Resmi bir ittifak, ABD’nin Suudi güvenliğine bağlılığı konusunda Washington’da süregelen tartışmaları ve Riyad’daki şüpheleri ortadan kaldıracak, rakip İran karşısında Krallığı güçlendirecek ve Riyad’ın Çin ya da Rusya’ya yönelebileceği yönündeki endişeleri giderecek. Ayrıca Tahran’a karşı nihai bir İsrail-Suudi koalisyonunun önünü açabilir ve birbirini izleyen yönetimler Asya’ya daha fazla odaklanırken bile Amerika’nın Orta Doğu’daki varlığını sağlamlaştırabilir.
Pentagon son birkaç aydır Riyad’la görüşmeler tamamlanmak üzereyken anlaşma müzakerelerine daha fazla dahil oldu. ABD’li yetkililer İsrailli mevkidaşlarını da Suudilerle yapılan görüşmeler hakkında bilgilendirdi.

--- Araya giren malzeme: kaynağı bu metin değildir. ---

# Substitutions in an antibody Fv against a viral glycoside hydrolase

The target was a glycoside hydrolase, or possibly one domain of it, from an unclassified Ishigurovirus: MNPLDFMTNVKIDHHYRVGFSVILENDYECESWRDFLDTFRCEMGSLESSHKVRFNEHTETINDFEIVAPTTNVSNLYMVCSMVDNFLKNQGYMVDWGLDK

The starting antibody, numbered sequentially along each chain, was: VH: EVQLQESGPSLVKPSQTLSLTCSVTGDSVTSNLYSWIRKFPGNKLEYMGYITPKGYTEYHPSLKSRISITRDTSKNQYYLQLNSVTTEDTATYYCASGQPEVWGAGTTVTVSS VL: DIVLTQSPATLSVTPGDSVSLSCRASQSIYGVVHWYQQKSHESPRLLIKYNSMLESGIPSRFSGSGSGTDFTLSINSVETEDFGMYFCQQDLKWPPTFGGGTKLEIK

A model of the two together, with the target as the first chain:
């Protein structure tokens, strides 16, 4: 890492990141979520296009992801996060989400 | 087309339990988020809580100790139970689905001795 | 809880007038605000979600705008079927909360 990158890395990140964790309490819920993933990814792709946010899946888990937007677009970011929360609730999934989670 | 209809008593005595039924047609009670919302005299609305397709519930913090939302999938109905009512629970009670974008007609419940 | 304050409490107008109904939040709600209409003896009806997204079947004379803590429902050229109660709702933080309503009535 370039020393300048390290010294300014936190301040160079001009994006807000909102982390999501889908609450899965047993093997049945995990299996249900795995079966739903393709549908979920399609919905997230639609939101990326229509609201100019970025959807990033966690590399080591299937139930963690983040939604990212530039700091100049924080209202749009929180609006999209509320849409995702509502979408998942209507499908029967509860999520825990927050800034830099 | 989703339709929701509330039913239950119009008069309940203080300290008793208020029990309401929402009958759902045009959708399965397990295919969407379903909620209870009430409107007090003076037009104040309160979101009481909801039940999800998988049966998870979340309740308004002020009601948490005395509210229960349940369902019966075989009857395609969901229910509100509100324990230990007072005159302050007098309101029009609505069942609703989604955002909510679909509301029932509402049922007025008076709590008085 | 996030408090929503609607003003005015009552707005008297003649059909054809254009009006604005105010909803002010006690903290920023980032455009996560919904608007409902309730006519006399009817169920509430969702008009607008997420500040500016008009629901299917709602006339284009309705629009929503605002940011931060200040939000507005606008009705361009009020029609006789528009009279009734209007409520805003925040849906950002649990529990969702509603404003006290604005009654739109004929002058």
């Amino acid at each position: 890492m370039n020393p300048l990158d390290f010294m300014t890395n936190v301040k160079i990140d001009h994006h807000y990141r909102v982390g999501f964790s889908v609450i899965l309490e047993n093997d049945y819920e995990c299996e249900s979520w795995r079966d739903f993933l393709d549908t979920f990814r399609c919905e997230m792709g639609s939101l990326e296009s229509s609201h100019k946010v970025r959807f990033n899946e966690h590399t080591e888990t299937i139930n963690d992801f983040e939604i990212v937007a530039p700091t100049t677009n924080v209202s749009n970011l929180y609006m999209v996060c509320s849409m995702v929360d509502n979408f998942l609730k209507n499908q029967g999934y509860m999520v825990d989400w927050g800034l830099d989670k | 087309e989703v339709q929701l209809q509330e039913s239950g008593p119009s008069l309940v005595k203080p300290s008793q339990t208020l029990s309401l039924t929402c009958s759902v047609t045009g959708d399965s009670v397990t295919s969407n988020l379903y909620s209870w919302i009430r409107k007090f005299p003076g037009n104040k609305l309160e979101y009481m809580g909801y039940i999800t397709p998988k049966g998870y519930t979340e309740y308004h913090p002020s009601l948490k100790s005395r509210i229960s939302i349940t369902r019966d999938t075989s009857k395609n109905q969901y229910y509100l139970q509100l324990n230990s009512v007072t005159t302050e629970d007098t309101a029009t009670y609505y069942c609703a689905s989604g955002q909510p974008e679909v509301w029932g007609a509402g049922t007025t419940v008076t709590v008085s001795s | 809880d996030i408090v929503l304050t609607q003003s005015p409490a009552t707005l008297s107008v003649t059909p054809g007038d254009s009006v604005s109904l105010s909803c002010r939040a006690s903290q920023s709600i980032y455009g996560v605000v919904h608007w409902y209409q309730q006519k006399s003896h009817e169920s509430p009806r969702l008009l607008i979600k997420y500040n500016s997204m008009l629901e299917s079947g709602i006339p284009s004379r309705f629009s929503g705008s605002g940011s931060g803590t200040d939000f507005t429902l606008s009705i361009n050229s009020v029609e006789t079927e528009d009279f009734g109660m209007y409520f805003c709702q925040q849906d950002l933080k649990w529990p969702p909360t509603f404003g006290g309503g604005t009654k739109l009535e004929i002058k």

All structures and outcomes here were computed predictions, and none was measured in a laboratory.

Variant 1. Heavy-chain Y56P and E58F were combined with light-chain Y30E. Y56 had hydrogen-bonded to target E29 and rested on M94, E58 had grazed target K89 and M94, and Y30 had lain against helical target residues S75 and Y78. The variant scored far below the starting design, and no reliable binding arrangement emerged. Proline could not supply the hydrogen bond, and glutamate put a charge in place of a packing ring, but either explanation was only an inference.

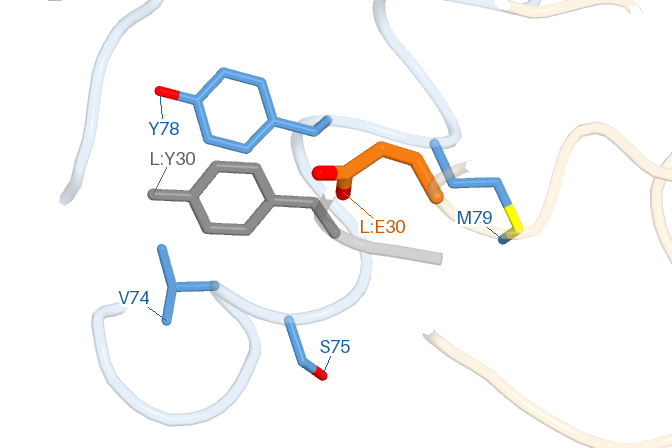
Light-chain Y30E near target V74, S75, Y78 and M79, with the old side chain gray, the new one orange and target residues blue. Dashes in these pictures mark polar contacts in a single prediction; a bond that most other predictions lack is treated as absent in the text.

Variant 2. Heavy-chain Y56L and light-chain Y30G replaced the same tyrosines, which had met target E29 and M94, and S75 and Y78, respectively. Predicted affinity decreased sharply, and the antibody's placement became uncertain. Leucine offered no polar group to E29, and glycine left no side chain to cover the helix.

Gazze Şeridi, Batı Şeria ve Doğu Kudüs’te nihai olarak bağımsız bir Filistin devletinin kurulması; Filistin Yönetimi’nde tartışmalı reformlar yapılmasını ve İsrail’in güvenliğine zarar vereceği gerekçesiyle bir Filistin devletinin kurulmasına şiddetle karşı çıkan İsrail Başbakanı Binyamin Netanyahu’nun önemli tavizler vermesini gerektirecek.
Netanyahu geçmişte Washington’un baskısı altında bu muhalefetini yumuşatmıştı, ancak bu kez bunu yapması muhtemelen aşırı sağcı partileri içeren mevcut iktidar koalisyonunu yeniden düzenlemesini gerektirecek. Hamas liderliğindeki 7 Ekim saldırısından sonra İsrail halkının giderek artan bir çoğunluğu Filistin devletine karşı çıkarken, yakın zamanda yapılan bir kamuoyu yoklamasına göre Yahudi İsraillilerin %74’ü Suudi Arabistan ile normalleşme sürecinin bir parçası olarak bile buna karşı çıkıyor.
–Summer Said bu makaleye katkıda bulundu.